Overview

Our research in this area focuses on two themes:

Biotech Supply. Laboratory instruments for life sciences typically need sophisticated software components, e.g. for scheduling robot arm movements, dispensation orders, assay design, or data analysis. The design of such components requires combinatorial problem solving, and is an excellent application area for the constraint technology supplied by the CPS group.

Bioinformatics and Functional Genomics. We conduct projects addressing specific biological problems, in collaboration with biologists. SICS's responsibility in these projects is typically to provide expertise in the computer science and bioinformatics aspects.

Projects

• DispGen (2003) - a project to develop a dispensation order generator for Pyrosequencing's sequence analysis instruments, using constraint programming technology. The generator computes an instruction sequence based on an input specification. Funding provided by Pyrosequencing AB, an Uppsala company offering complete solutions for applications including genetics, drug discovery, microbiology, SNP and mutation analysis, forensic identification, pharmacogenomics, and bacterial and viral typing.

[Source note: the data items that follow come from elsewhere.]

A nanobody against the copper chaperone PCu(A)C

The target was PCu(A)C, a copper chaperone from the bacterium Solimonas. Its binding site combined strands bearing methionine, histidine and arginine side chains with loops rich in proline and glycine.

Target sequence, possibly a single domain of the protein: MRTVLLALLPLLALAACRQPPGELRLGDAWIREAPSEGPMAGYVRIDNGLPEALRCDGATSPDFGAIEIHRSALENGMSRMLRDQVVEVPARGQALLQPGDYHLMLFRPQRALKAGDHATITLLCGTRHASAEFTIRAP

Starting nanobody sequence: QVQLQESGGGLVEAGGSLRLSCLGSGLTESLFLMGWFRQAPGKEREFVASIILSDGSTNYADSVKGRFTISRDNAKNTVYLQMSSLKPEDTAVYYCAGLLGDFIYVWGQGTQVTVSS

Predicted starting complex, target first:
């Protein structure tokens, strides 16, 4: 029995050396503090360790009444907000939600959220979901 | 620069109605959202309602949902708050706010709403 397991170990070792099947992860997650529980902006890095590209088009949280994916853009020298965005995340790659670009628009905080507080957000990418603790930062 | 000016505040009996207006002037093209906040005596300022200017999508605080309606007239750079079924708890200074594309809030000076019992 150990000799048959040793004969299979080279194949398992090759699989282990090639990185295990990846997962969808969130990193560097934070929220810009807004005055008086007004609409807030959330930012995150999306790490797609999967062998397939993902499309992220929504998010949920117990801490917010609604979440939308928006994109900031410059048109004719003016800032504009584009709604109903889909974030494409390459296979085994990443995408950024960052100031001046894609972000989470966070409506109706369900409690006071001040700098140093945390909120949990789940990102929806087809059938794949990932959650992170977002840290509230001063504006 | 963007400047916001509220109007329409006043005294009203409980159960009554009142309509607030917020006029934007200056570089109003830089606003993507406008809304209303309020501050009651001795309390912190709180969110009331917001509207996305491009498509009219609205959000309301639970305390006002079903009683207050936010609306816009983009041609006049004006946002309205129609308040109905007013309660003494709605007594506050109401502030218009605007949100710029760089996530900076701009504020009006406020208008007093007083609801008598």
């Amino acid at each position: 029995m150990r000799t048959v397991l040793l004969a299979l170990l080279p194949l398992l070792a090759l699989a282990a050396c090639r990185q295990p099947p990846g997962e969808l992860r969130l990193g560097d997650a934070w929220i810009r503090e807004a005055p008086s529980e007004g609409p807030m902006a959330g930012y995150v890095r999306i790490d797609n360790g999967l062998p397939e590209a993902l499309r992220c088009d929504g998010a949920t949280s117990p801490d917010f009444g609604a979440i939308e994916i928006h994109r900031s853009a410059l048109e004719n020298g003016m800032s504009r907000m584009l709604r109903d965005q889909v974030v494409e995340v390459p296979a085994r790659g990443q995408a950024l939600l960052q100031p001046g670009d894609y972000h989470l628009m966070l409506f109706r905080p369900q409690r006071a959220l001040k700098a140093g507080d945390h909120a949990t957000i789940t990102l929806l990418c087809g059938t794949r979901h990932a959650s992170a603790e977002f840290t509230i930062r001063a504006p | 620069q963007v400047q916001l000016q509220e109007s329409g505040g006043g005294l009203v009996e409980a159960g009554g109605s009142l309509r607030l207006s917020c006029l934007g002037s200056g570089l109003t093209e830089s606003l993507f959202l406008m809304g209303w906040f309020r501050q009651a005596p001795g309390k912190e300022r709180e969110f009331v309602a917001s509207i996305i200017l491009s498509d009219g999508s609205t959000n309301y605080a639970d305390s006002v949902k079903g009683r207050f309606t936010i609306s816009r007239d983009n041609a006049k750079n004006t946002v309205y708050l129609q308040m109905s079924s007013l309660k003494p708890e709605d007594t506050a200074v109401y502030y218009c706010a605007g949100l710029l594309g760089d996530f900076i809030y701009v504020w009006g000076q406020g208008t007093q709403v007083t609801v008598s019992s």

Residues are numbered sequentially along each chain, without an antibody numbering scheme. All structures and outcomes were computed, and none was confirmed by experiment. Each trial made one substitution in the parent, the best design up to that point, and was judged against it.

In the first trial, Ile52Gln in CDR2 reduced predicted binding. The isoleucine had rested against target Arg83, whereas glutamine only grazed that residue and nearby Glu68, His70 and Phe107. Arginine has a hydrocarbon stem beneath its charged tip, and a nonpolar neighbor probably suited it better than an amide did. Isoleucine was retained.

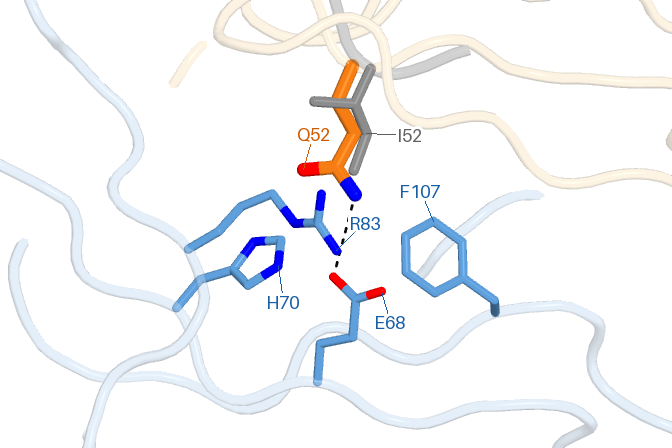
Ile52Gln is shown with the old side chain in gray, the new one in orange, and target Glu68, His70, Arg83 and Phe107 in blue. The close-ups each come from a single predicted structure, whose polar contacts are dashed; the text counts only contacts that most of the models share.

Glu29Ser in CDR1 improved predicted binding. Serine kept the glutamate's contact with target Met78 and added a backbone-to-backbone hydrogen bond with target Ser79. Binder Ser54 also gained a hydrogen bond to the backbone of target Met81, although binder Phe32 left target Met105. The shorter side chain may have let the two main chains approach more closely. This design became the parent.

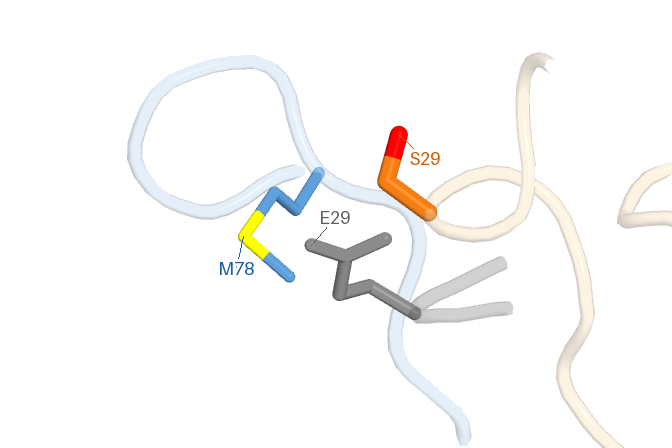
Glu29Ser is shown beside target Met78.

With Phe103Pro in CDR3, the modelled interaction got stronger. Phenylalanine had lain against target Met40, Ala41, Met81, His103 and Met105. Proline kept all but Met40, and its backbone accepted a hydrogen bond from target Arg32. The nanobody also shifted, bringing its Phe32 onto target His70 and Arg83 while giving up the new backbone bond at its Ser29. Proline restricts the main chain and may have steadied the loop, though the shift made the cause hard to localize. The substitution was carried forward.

• GENKOMB (2003) - The aim of the GENKOMB project was to find and analyse transcription factor binding sites in the human genome, by correlating expression data for a set of genes with the nucleotide sequences in their upstream regions. Apart from detecting transcription factor binding sites, this project has resulted in programs for matching weight matrices to DNA sequences and multiple alignment of short nucleotide sequences. In collaboration with AstraZeneca AB.

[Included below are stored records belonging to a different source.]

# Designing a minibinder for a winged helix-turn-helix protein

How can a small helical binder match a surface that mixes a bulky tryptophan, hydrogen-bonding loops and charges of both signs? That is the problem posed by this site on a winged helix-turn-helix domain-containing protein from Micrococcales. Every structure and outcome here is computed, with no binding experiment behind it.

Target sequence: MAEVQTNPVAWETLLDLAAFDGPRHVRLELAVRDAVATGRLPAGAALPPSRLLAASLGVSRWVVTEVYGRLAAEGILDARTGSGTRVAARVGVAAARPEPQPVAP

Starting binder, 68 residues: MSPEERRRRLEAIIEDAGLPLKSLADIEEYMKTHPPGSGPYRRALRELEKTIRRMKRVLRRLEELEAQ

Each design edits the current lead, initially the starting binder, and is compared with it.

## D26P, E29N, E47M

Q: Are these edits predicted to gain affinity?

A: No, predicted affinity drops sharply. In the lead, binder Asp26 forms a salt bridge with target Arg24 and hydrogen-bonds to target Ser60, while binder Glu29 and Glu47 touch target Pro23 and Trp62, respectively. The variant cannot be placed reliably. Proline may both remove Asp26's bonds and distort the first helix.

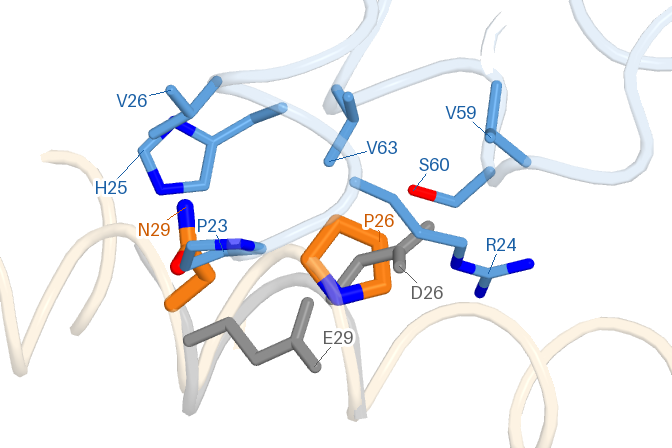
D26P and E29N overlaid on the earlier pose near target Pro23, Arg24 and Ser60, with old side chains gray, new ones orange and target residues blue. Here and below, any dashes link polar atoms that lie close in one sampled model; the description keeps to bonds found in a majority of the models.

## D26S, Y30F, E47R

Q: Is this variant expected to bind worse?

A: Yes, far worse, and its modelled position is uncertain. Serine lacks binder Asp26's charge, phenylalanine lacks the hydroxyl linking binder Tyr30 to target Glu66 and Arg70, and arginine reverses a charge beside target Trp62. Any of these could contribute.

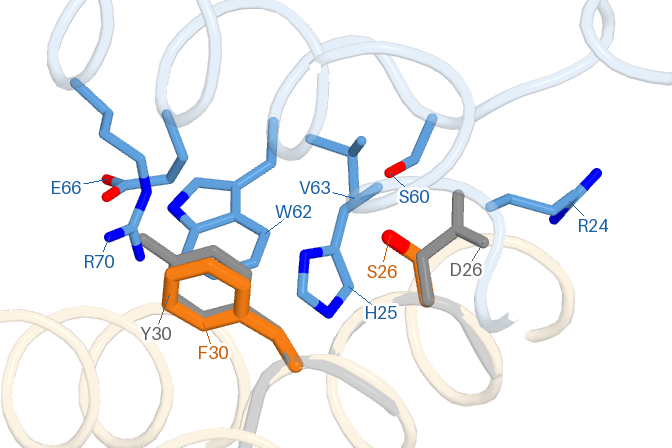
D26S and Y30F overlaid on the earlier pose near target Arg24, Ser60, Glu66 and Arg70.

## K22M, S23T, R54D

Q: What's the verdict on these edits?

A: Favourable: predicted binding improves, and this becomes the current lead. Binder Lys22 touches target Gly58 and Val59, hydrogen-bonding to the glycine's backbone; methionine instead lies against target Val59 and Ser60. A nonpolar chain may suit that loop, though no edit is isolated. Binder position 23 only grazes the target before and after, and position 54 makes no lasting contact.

  Main funding provided by VINNOVA.

• GENFUNK (2001-2002) - This project, carried out in collaboration with Global Genomics AB, studied a novel approach of measuring the global gene expression in a tissue sample. In the method, mRNA is extracted from the sample and transformed into cDNA captured on magnetic beads. This is then acted on by type IIS restriction endonucleases, which recognize certain short DNA sequences and cut the DNA close to those sequences. The resulting fragments are amplified in PCR with selected ligation fragments, and displayed in capillary electrophoresis. Determining the gene expression levels from the peak data is combinatorial optimization problem, which can in principle be solved, to give expression levels of most genes active in sampled cells, with good accuracy.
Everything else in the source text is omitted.